I used to have a perfectly planned study routine. One hour of reading in the morning, podcasts throughout the day, grammar points and chapters in textbooks to study in the afternoon and evening. It’s worked like that for a long time but recently it seems I can’t make myself stick to it. I’m still studying Korean (in many ways harder than ever) but I find that I’m freestyling it a lot more these days. This week I’ve been reading a bit less, simply because I started reading a much harder book. I’m currently reading a Korean translation of “The 100-year-old who climbed out the window and disappeared” (the Korean title is 창문 넘어 도망친 100세 노인). I’m currently some 20 pages in and enjoying it so far but compared to the other Korean books I’ve read, it seems slightly more difficult. Which is a good thing, since I need to keep pushing! As for my textbooks, I studied a bit with them over the weekend, vowing to once more include them in my daily routine. That lasted until Monday! So what am I really doing if I claim to still be studying?
I read a lot of news articles online, look up new words and make mental notes of them. I listen to Korean audiobooks and podcasts and songs all day long. I chat and speak for hours with my Korean LP several times per week. I watch Korean dramas. I write Korean essays. I think in Korean. I dream in Korean. This week, I even gave an interview in Korean. (I’ll be sure to post the video here when it’s been edited). I certainly have Korean incorporated into my everyday life more than ever. So, why can’t I make myself stick to my textbooks? I’ve reached the advanced level in my KLEAR textbook series but contrary to the other books, this volume seems boring. This textbook is merely a collection of original Korean texts like newspaper articles and speaches and there are no dialogues whatsoever to practice with. I know that as an advanced learner I should be able to handle this and I’m not saying it’s too hard, I just find it boring. And boring is bad for my study motivation.
Now the big question is “Is it a bad thing that I’ve digressed from my study plan?” I don’t think so. It would have been bad if I’ve given up all together. But I still immerse myself into Korean in every possible way, I soak up new words and expressions, I challenge myself to say extremely complex sentences, and I feel increasingly comfortable doing so. At least until yesterday when my LP interrupted me and told me to seriously get my topic/object markers straight if I had any ambition about making any sense at all in Korean. Quote: “What you say is very… how do I say 헷갈리다? “Confusing”, thanks!” Only after I had repeated the same fairly long sentence 5(!) times did he seem satisfied. Well, practice makes perfect.
My point is that I’m still learning, but I’ve found new ways and methods that I enjoy more than just cramming textbooks. After all, learning a language should be fun. If you don’t have fun in the process, you won’t be able to stay on track.
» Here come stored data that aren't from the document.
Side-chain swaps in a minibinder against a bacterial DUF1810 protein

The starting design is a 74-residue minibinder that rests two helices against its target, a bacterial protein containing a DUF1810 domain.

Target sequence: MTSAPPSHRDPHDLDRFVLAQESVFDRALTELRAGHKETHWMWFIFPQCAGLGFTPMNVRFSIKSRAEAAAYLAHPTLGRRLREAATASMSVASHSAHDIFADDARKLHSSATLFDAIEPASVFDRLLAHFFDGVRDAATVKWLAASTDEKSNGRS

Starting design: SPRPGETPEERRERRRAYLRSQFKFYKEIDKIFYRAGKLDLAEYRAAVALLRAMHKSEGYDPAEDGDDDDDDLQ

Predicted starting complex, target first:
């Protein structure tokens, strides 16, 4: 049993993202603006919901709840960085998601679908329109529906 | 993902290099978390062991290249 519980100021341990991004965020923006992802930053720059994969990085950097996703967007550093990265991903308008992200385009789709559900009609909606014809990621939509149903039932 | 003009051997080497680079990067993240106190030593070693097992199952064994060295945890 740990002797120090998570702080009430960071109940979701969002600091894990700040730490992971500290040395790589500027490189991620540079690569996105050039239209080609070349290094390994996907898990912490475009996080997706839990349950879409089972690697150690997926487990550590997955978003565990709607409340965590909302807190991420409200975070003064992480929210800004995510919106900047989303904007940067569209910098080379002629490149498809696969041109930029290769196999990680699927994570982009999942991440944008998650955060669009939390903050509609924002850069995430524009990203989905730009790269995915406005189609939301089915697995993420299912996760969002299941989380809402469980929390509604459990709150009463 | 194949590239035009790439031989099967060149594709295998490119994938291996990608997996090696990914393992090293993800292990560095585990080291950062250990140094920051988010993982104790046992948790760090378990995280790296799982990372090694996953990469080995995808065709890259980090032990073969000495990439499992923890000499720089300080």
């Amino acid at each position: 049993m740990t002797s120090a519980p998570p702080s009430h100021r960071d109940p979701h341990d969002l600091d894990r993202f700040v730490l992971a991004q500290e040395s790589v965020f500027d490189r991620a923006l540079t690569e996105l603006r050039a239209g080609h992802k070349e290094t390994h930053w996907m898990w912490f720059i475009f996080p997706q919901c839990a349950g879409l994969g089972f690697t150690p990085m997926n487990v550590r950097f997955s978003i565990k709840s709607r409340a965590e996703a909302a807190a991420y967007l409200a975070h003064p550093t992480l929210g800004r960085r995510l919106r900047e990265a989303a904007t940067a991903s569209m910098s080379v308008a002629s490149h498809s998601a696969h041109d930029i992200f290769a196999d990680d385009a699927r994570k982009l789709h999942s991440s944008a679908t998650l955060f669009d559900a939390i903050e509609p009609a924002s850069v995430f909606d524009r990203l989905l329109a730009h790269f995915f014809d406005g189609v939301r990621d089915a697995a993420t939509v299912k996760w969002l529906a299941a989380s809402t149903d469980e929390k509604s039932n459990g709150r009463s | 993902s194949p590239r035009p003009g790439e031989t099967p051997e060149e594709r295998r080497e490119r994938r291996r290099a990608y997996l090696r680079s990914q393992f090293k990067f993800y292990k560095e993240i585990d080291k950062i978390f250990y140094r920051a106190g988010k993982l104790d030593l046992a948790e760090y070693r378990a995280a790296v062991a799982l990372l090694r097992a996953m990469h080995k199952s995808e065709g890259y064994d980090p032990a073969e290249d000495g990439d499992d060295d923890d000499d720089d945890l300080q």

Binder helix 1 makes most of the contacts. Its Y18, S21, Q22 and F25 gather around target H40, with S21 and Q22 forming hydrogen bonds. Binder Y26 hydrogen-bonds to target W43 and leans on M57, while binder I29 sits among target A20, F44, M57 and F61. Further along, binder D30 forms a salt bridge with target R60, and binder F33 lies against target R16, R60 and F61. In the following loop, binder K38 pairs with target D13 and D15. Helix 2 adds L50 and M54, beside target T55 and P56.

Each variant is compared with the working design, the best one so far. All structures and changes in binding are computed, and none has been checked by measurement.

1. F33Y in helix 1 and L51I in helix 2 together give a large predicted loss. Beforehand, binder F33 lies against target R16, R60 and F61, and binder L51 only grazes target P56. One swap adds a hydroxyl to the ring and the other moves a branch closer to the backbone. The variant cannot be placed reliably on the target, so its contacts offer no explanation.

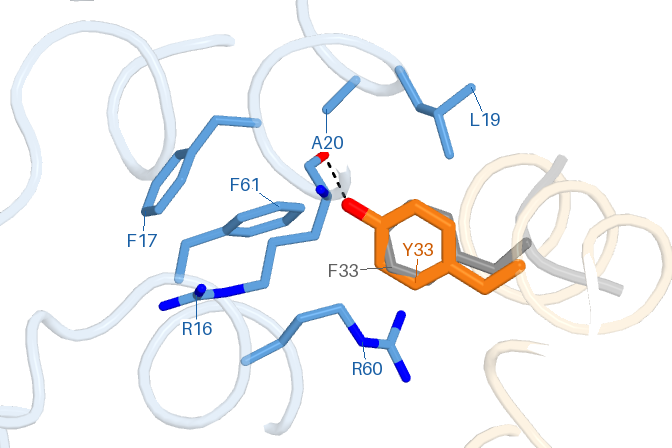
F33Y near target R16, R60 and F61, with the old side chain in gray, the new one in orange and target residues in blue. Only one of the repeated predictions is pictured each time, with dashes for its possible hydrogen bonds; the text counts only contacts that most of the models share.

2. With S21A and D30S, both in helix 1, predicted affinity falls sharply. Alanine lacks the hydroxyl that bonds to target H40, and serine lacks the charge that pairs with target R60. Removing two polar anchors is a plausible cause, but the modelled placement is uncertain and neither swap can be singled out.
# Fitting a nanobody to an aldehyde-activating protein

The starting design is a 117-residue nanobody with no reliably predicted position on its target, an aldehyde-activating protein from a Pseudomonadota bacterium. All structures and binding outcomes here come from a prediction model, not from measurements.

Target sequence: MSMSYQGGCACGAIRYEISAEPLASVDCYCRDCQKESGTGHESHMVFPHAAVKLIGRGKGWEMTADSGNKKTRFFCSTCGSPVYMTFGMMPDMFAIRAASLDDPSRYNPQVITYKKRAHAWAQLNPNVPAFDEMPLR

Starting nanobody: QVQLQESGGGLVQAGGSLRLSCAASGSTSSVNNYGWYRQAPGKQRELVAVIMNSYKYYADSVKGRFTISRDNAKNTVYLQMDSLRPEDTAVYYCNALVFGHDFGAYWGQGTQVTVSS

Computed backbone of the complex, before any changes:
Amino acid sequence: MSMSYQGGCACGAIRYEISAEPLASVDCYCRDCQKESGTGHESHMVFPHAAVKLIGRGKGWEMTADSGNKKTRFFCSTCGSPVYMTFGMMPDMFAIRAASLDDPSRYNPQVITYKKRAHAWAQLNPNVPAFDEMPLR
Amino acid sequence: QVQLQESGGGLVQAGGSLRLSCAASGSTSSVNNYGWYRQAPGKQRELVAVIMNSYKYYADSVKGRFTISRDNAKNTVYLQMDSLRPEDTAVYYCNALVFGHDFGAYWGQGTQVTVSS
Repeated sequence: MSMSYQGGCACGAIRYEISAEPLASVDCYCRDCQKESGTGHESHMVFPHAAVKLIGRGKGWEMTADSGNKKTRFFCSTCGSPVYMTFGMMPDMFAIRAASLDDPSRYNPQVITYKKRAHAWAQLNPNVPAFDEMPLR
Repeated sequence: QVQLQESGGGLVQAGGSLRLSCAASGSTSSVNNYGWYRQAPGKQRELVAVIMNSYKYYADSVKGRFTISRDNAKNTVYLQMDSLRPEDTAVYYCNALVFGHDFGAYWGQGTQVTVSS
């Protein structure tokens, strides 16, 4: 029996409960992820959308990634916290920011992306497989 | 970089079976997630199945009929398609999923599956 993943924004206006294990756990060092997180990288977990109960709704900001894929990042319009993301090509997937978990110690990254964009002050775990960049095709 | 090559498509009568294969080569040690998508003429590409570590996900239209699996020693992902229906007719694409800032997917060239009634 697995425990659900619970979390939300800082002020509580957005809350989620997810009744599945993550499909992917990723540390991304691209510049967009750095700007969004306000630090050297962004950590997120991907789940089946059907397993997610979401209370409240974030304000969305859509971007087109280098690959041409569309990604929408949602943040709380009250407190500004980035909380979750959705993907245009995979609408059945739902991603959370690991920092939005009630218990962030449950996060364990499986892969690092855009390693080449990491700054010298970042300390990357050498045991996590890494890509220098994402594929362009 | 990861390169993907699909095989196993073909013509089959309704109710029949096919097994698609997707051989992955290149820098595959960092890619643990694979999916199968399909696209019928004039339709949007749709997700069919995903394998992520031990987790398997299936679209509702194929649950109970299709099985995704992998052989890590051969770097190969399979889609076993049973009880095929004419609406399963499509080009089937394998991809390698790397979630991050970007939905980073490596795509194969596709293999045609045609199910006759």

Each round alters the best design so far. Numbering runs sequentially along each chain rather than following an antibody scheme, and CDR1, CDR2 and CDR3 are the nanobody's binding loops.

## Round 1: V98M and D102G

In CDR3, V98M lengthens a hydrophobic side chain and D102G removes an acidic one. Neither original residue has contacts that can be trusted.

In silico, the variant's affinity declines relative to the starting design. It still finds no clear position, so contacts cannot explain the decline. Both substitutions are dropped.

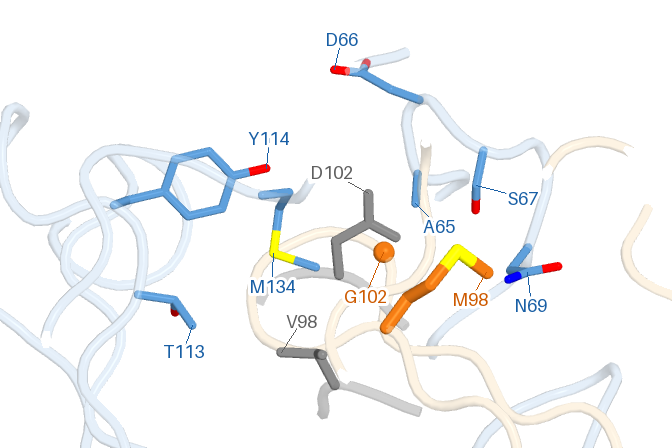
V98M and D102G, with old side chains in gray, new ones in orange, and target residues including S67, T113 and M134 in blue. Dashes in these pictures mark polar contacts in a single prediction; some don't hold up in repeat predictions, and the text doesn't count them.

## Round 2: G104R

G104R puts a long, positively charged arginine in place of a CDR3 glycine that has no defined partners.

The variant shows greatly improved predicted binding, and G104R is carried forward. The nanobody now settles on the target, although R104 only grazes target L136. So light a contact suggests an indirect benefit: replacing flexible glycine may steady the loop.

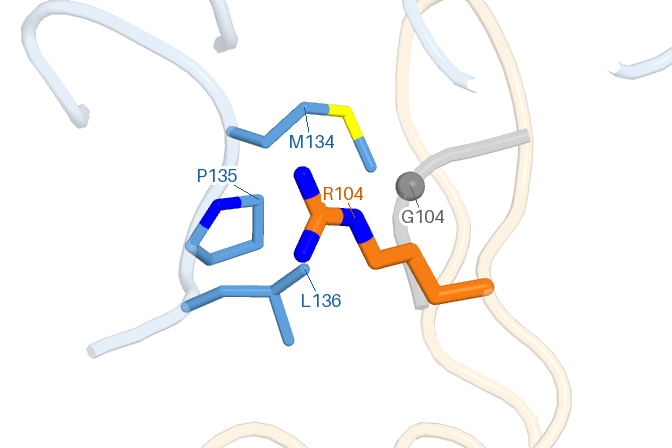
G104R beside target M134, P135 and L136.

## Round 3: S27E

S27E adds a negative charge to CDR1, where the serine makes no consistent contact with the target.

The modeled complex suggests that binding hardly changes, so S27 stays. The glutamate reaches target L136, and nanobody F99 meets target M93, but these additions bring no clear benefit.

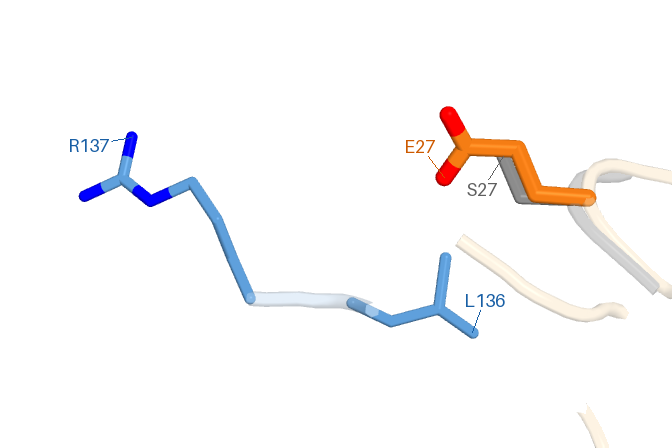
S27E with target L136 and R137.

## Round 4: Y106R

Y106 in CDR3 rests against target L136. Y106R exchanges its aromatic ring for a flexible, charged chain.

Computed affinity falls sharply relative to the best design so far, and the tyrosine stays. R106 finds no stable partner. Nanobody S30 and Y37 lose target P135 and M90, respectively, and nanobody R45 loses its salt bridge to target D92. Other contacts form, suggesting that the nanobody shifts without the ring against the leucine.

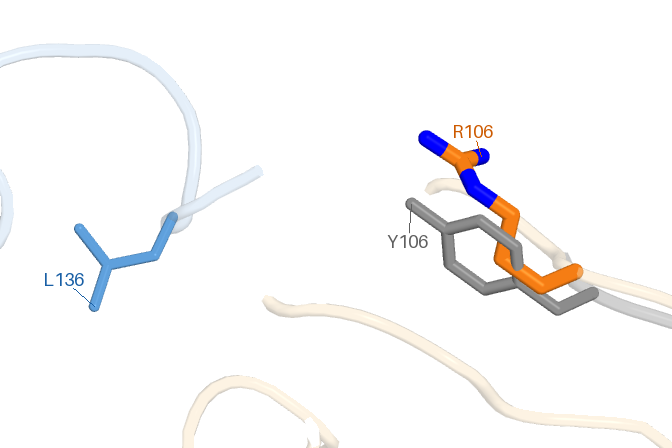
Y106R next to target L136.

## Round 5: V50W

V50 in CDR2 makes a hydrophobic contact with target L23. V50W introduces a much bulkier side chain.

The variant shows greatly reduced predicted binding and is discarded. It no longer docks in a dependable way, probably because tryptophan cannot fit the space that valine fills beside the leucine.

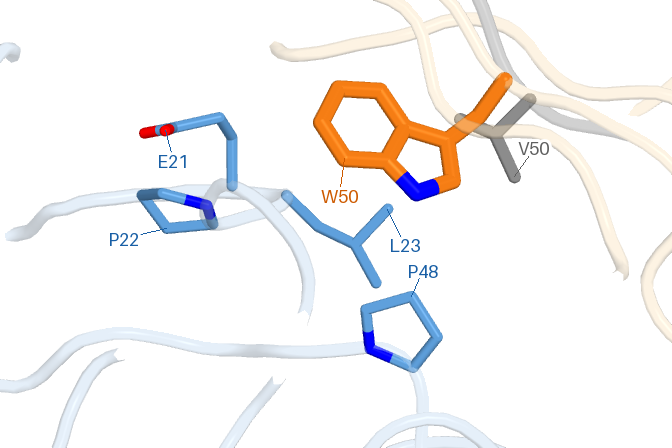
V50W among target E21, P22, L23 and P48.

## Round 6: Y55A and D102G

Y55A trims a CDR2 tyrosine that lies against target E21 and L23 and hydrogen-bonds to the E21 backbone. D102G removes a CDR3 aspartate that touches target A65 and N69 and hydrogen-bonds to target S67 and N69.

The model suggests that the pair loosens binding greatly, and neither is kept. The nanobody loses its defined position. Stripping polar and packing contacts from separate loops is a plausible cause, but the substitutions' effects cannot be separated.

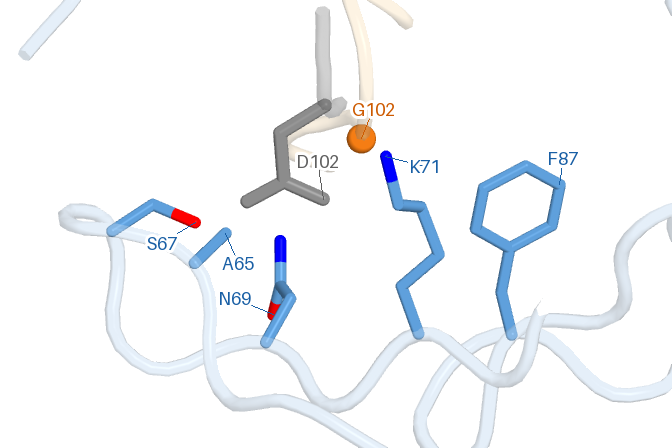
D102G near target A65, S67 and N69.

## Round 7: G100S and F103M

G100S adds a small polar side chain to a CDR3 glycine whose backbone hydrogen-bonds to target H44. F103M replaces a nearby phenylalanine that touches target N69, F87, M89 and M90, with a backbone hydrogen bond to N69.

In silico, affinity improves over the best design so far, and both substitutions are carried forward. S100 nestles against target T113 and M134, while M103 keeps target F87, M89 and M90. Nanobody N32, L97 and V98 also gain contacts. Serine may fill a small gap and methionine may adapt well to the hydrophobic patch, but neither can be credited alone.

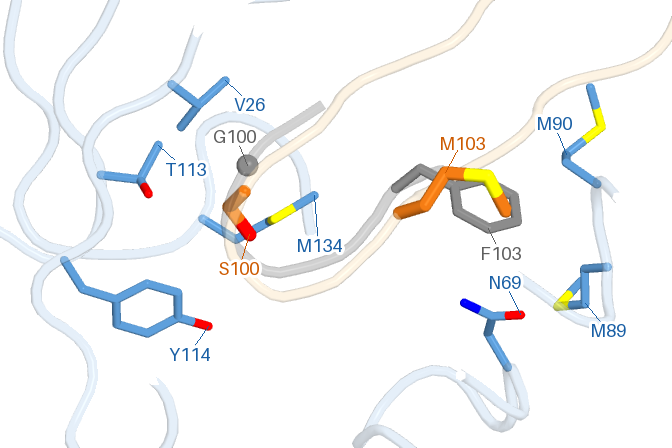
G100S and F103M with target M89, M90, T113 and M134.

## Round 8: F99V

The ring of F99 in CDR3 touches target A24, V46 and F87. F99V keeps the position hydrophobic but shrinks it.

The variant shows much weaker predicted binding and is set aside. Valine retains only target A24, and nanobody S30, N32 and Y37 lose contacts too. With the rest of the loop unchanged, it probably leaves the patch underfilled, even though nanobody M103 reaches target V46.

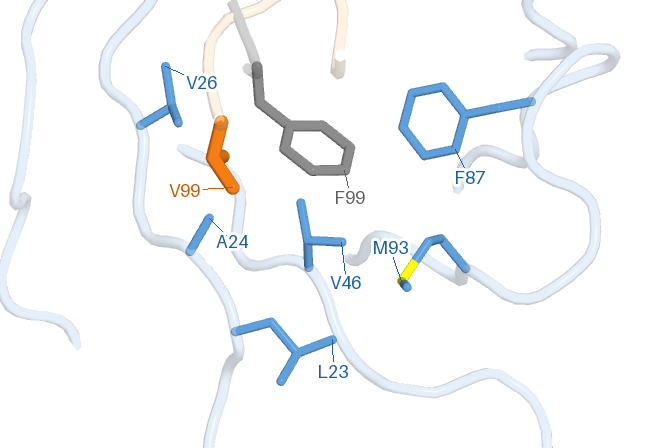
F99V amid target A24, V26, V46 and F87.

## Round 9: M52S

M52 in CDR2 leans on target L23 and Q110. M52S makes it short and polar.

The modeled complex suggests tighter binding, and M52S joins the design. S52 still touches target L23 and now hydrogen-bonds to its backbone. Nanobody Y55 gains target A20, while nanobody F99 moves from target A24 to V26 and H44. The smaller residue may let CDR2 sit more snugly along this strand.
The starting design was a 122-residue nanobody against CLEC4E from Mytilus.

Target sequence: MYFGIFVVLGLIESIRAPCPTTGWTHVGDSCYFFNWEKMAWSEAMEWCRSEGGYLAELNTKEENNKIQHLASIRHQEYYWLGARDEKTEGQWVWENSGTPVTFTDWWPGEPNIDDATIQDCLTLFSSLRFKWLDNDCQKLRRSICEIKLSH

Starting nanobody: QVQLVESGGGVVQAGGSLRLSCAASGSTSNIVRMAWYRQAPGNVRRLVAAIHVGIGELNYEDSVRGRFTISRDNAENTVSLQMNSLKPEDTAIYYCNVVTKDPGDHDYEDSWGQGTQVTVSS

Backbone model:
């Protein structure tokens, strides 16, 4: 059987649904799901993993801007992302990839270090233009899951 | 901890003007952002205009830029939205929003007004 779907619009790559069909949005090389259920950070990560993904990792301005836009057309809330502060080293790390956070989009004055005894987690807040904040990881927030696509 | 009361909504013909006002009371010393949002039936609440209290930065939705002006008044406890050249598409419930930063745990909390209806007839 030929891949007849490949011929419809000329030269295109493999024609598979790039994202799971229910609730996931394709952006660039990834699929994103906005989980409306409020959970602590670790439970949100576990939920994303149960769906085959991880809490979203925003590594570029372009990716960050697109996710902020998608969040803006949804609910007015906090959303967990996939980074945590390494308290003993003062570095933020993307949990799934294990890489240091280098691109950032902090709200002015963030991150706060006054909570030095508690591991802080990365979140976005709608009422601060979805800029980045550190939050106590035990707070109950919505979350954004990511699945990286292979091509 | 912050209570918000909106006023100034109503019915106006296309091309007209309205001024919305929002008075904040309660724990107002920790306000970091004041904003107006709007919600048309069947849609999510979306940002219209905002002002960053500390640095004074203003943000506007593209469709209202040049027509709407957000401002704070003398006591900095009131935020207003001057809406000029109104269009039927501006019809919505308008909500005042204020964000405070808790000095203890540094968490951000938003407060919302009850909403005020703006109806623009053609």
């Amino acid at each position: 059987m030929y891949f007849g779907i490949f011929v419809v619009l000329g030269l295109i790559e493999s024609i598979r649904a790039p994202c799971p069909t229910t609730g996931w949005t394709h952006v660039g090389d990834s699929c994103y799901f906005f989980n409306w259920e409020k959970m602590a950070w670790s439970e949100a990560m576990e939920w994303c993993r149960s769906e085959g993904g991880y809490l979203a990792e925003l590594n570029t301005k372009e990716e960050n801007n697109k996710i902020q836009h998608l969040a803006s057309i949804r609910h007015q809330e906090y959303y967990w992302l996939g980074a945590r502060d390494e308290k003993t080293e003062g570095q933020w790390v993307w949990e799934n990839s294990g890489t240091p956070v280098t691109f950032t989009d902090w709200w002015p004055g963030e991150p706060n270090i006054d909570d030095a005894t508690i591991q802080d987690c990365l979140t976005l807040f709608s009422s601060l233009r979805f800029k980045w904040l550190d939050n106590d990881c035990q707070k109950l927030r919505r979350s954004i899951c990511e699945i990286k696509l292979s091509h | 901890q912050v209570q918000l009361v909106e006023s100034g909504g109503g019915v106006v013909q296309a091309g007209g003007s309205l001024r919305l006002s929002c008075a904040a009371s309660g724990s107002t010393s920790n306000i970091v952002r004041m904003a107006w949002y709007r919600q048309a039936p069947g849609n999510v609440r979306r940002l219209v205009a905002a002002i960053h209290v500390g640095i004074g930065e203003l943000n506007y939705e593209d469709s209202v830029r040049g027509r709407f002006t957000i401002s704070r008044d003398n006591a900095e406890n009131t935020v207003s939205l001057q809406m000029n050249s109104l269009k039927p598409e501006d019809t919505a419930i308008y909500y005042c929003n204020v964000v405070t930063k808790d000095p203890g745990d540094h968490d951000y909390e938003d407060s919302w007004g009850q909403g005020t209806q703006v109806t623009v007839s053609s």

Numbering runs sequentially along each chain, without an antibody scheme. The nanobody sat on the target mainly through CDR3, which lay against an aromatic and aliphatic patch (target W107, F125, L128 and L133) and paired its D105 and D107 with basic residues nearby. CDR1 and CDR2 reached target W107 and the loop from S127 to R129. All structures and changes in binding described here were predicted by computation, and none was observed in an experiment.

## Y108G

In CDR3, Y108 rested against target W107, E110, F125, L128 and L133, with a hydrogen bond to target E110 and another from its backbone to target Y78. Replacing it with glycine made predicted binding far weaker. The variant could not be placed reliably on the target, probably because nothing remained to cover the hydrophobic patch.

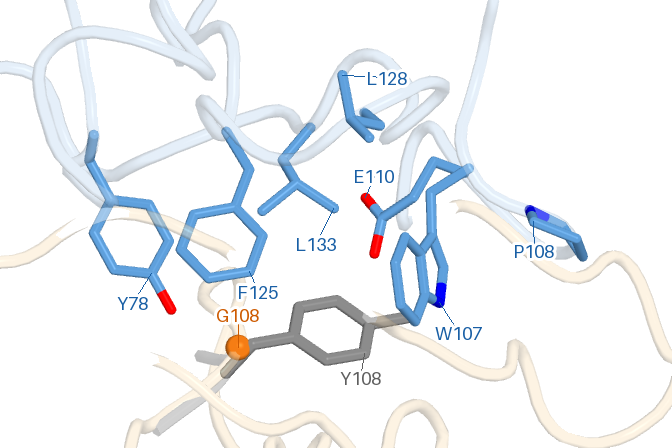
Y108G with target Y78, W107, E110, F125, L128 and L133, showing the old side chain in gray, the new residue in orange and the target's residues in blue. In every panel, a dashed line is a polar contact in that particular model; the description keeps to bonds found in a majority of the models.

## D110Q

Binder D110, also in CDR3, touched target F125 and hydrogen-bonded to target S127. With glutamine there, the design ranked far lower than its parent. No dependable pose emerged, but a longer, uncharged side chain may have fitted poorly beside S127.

I’ve therefore decided that while I’m not allowed to study any less, I alone am in charge about how I study. And I still keep improving, so apparently this works too.
This weekend I’ll be rewatching the first two episodes of the new Korean drama 태양의 후예 (Descendants of the sun). It’s just spectacular, and I can’t wait until they release two new episodes next week. I love the story, the main couple, the setting, the soundtrack! It’s just all soooo good! It also seems that for once they have managed to write a Korean male lead character who is not acting like a complete jerk to his significant other all the time. This guy is so charming, and I couldn’t stop laughing at a cute scene where he’s holding up two identical(!) military uniform jackets, asking his soldier friends which one looks better so that he may impress the girl he has a crush on.